There is a similar effect when personal incomes are taxed 50, 60 or 70 percent. People begin to ask themselves why they should work six, eight or nine months of the entire year for the government, and only six, four or three months for themselves and their families. If they lose the whole dollar when they lose, but can keep only a fraction of it when they win, they decide that it is foolish to take risks with their capital. In addition, the capital available for risk-taking itself shrinks enormously. It is being taxed away before it can be accumulated. In brief, capital to provide new private jobs is first prevented from coming into existence, and the part that does come into existence is then discouraged from starting new enterprises. The government spenders create the very problem of unemployment that they profess to solve.

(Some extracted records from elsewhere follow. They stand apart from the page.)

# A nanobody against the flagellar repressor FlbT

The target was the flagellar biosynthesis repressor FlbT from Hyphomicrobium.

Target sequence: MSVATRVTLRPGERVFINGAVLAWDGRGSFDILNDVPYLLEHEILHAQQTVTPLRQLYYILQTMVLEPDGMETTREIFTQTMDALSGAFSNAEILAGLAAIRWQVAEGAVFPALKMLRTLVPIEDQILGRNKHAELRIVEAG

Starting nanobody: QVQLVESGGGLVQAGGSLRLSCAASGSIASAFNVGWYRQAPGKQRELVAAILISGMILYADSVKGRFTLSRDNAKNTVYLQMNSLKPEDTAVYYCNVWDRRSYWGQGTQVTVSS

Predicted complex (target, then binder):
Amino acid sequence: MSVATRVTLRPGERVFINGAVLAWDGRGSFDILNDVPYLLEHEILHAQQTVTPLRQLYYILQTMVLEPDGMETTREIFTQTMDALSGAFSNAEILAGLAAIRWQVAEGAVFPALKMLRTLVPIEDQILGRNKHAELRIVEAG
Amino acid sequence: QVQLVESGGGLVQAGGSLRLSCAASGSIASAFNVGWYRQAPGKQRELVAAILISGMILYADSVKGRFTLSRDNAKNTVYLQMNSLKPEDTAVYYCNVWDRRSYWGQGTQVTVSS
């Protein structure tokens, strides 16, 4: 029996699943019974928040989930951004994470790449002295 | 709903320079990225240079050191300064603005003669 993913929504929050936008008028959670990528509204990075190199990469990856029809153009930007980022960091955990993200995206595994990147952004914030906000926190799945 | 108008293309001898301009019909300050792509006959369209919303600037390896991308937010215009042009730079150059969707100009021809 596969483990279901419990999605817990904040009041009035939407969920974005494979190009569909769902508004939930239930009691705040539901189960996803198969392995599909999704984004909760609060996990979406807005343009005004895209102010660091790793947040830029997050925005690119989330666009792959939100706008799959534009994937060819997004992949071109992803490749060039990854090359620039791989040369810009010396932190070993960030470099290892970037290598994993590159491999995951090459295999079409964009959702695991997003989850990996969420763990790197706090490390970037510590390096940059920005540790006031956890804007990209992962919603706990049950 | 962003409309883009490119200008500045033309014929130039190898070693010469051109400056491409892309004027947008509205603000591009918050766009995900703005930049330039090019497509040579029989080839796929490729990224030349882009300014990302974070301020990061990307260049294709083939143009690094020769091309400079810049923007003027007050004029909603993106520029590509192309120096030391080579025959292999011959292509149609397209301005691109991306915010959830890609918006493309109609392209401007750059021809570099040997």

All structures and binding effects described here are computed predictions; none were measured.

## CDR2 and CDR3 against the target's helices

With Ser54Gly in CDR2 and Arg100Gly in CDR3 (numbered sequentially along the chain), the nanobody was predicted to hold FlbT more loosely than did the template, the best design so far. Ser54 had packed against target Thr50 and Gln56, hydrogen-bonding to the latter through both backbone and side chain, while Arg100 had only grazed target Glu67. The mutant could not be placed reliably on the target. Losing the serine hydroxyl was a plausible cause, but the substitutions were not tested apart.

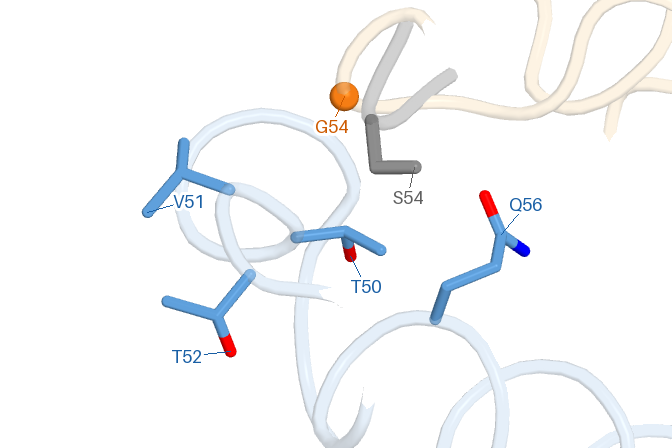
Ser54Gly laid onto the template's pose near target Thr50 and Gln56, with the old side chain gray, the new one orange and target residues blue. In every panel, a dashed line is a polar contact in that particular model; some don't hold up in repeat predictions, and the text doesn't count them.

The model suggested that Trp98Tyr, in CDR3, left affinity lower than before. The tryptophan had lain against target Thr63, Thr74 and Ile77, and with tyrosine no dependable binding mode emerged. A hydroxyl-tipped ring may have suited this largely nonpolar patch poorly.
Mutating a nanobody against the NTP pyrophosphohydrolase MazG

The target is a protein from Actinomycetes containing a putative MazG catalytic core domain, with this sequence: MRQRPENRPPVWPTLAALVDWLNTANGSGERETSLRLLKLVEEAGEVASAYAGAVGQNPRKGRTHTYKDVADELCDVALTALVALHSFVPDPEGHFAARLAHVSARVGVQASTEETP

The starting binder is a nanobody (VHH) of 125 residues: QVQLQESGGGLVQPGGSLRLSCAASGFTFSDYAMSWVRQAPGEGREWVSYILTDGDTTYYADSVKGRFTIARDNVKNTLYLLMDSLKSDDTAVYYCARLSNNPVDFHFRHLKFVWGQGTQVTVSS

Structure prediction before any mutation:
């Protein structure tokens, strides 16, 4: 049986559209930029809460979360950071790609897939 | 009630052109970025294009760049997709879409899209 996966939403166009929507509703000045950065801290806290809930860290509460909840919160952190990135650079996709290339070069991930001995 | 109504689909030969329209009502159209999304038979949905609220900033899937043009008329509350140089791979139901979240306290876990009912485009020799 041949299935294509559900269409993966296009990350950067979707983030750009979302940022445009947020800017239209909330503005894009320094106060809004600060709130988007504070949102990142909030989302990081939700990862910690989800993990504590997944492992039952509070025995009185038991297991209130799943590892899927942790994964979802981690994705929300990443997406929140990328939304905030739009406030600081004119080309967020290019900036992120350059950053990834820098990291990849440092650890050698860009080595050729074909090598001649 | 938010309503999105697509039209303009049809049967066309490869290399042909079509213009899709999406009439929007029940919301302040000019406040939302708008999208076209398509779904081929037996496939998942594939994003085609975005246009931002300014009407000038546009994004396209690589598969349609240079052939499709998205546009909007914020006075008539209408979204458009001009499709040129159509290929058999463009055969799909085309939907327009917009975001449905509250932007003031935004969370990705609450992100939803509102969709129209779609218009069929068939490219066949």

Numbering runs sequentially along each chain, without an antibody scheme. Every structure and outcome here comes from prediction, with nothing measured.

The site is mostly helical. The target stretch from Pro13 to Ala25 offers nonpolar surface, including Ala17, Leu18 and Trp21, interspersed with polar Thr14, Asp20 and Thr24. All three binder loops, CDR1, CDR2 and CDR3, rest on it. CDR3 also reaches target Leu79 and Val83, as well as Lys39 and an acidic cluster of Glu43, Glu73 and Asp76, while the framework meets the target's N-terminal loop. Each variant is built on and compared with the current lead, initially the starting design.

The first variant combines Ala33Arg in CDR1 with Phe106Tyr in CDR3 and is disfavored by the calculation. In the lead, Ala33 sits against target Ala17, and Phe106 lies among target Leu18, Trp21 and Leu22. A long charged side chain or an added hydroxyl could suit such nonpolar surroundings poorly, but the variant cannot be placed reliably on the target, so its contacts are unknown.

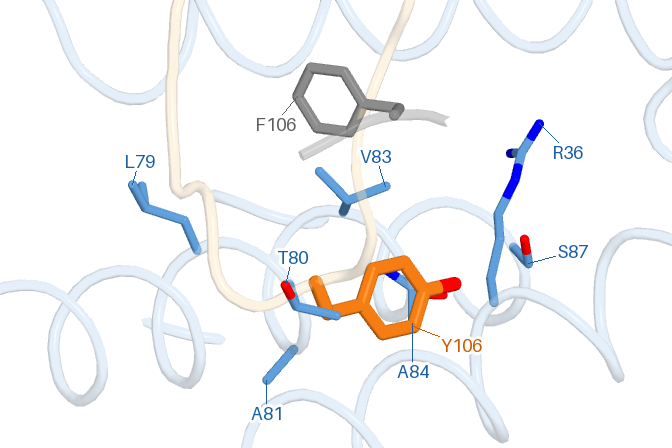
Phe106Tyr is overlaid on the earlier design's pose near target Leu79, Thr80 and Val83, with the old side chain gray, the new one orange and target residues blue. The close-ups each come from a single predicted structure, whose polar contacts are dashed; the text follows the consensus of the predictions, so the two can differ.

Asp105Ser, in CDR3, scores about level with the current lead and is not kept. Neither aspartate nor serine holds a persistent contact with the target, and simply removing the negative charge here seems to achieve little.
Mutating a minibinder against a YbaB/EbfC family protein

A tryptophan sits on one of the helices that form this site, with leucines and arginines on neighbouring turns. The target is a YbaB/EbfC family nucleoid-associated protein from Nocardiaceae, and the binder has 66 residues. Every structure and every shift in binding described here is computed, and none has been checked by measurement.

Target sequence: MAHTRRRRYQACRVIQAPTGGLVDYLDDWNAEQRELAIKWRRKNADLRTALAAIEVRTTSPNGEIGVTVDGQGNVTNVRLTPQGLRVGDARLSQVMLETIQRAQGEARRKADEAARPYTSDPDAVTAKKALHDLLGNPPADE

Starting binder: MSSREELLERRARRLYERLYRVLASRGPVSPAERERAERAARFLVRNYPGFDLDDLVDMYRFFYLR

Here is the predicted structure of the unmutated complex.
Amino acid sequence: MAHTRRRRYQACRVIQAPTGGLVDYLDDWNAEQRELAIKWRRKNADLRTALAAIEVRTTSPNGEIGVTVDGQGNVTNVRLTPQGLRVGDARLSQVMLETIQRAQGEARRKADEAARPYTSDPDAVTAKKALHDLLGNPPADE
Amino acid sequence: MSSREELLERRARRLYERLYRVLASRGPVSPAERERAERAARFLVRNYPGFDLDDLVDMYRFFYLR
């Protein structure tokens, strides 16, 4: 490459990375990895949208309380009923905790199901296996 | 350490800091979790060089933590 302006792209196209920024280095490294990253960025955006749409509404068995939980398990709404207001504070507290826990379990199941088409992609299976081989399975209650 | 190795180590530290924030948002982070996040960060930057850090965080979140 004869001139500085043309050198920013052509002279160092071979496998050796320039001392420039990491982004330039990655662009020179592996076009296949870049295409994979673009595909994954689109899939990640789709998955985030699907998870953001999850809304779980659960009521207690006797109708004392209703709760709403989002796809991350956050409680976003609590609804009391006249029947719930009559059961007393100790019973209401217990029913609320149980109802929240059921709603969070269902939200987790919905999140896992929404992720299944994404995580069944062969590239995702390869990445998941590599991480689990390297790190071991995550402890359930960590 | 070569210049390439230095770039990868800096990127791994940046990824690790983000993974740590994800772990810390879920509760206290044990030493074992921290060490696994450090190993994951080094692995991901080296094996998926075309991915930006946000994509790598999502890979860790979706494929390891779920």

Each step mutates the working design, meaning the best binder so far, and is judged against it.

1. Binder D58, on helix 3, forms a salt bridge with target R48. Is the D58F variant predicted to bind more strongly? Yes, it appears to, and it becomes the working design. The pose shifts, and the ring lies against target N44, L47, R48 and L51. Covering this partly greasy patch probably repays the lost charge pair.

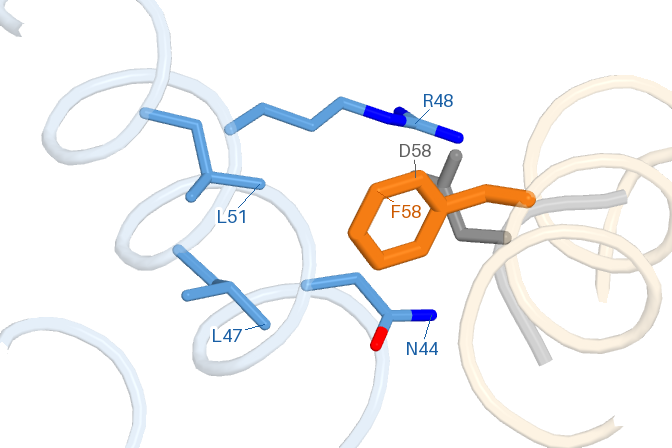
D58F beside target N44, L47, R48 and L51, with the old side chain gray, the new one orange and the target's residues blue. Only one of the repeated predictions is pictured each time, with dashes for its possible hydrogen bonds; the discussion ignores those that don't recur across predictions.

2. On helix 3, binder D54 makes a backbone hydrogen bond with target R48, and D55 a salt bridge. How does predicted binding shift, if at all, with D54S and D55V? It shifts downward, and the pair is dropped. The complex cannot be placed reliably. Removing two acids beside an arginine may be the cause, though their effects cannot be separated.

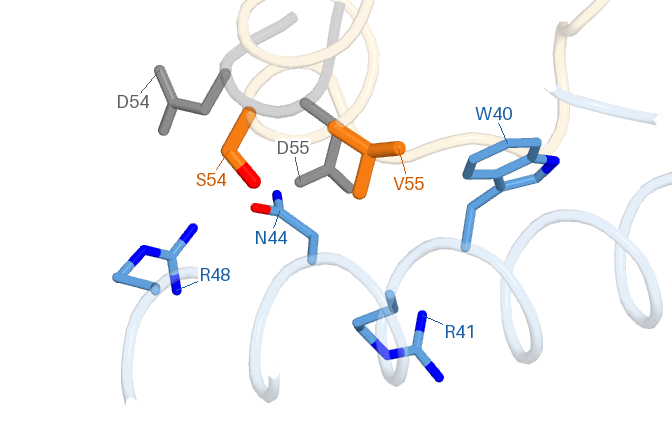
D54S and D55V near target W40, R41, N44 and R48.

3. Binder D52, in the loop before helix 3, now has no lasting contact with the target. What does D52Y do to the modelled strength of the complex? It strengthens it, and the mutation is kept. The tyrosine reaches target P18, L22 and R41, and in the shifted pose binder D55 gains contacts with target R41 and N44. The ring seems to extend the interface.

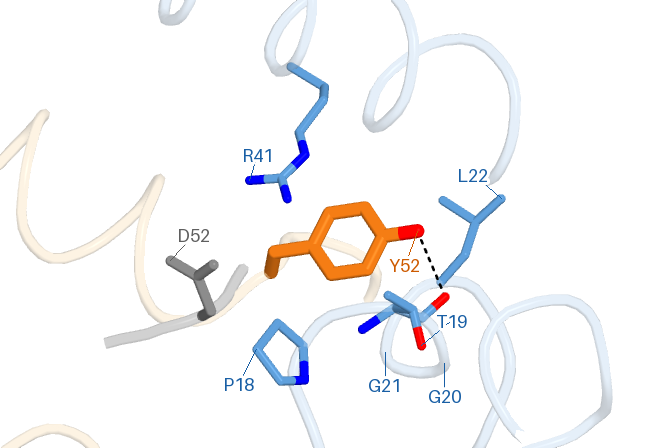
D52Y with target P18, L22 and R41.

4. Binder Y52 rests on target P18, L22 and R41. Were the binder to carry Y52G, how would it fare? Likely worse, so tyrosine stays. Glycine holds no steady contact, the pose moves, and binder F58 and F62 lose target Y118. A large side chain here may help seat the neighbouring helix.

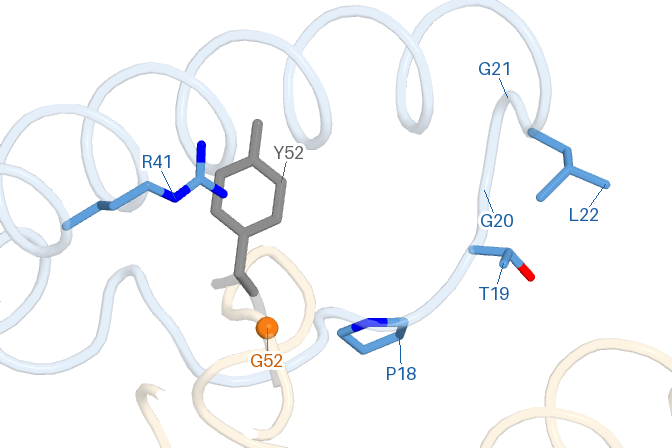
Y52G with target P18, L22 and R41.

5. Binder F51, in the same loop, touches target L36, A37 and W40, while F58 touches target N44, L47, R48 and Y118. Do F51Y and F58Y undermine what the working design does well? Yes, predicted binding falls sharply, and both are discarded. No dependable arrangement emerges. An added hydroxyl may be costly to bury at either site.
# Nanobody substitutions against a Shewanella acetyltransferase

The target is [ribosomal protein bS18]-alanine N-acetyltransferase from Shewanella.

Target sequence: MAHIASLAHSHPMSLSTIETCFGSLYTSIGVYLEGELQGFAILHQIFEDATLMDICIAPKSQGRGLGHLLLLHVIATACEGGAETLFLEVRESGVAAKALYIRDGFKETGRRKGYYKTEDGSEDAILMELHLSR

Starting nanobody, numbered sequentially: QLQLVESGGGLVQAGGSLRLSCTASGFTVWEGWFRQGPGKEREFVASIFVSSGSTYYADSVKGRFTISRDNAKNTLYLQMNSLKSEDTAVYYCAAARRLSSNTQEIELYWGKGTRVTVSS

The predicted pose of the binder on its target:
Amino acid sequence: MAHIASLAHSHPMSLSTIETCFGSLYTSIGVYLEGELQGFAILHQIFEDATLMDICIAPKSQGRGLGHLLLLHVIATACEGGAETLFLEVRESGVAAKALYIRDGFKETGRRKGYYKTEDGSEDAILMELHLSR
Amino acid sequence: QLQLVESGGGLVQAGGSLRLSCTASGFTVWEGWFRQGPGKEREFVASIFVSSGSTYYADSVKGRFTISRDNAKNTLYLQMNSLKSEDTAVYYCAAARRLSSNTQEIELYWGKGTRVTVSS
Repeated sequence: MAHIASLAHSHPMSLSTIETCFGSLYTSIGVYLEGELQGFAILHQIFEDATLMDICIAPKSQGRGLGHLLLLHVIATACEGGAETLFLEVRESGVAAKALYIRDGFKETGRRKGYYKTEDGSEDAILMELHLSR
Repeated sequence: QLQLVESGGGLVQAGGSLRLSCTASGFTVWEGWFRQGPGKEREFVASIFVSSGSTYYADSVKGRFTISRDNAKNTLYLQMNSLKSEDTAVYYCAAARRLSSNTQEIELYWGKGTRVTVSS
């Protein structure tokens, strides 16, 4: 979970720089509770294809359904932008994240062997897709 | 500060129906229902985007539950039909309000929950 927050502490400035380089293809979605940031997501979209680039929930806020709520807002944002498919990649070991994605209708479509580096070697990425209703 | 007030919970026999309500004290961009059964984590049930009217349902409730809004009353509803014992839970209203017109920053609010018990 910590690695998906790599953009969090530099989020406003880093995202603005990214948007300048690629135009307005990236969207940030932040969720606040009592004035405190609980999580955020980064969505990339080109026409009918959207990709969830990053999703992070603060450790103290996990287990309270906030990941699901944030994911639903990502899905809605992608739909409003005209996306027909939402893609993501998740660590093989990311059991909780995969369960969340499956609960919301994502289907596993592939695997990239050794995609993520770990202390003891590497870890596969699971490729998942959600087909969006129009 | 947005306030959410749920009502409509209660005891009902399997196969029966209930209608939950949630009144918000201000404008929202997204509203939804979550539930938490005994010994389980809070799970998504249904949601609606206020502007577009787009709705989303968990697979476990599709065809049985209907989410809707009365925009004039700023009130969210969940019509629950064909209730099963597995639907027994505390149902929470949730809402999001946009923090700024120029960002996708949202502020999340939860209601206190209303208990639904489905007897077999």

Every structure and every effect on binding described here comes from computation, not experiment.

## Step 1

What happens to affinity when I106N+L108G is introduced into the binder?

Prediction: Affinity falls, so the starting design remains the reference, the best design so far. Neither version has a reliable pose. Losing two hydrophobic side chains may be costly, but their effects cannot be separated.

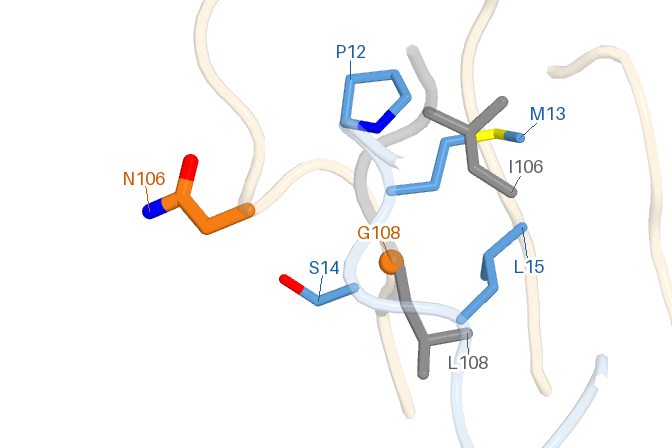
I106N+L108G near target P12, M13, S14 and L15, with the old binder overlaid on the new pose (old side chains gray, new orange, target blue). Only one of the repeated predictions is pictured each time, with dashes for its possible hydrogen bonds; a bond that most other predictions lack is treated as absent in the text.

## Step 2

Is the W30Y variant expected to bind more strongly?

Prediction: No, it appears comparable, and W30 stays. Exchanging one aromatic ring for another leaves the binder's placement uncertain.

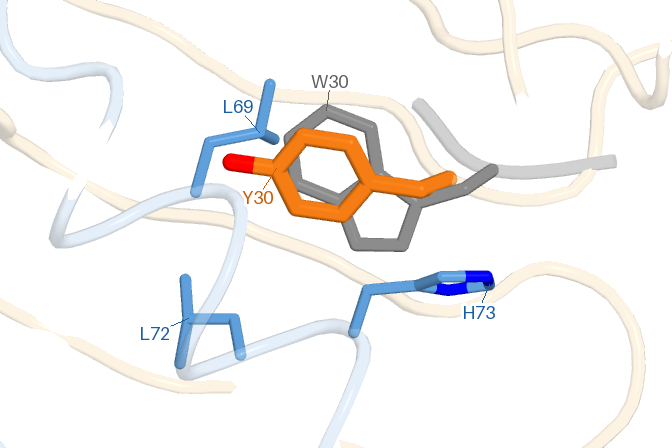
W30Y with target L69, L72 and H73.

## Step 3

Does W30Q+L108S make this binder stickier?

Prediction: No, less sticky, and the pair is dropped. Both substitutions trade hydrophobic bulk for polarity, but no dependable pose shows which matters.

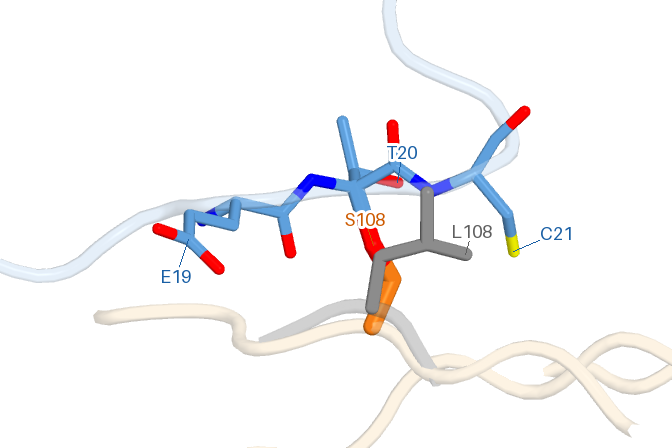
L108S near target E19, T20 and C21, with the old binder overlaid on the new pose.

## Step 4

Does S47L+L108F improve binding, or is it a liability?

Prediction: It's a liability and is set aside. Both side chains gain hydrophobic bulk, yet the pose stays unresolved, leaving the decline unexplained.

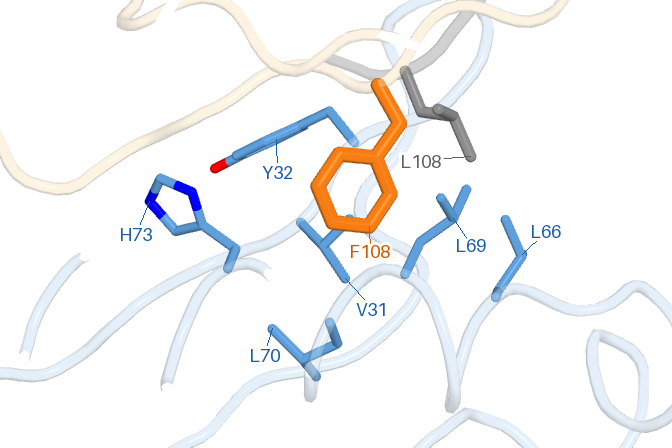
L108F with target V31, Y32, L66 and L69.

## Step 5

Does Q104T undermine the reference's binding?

George W. Bush cut taxes in his first term and created 1 million NEW JOBS. Government spending is a job killer. Companies understand that government spending has to be paid for eventually, so they stop hiring people now to save the money for later tax increases.

Is Obama correct to think that Republicans don’t know what to cut?

From David Freddoso, in the Washington Examiner.(H/T Nice Deb)

Excerpt:

He finished speaking in Cleveland by urging his audience to “choose the future over the past.” A good thing — we should move on to 2011 instead of repeating the year 2009. Anyway, here were his “they-have-no-ideas” remarks, in part:

Just this year, these same Republicans voted against a bipartisan fiscal commission that they themselves proposed.  And when you ask them what programs they’d actually cut, they usually don’t have an answer.

House Minority Whip Eric Cantor, R-Va., replies:

“President Obama must have misspoken today, because I have personally sat across the table from him and suggested specific ways to cut spending. Furthermore, House Republican Leader John Boehner and I urged President Obama to work with Republicans to cut spending by using his authority to send Congress a “rescissions” package.  In fact, we sent President Obama a letter twice pledging to work together with him on that effort. We still have not heard back – seven months later. It doesn’t end there, through the YouCut program House Republicans have offered over $120 billion in spending cuts, only to be voted down by Democrats in the House. Finally, House Republicans Jeb Hensarling and Paul Ryan have introduced a “Cut Spending Now” package of specific cuts that would save taxpayers $1.3 trillion.

“President Obama is entitled to his opinion, but he’s not entitled to his own facts, and with that in mind I am asking him to either clarify or withdraw the accusation that he made earlier today.”

If you want to cut spending, you vote for Republicans. If you want 3 trillion in deficits over two years, vote Democrat.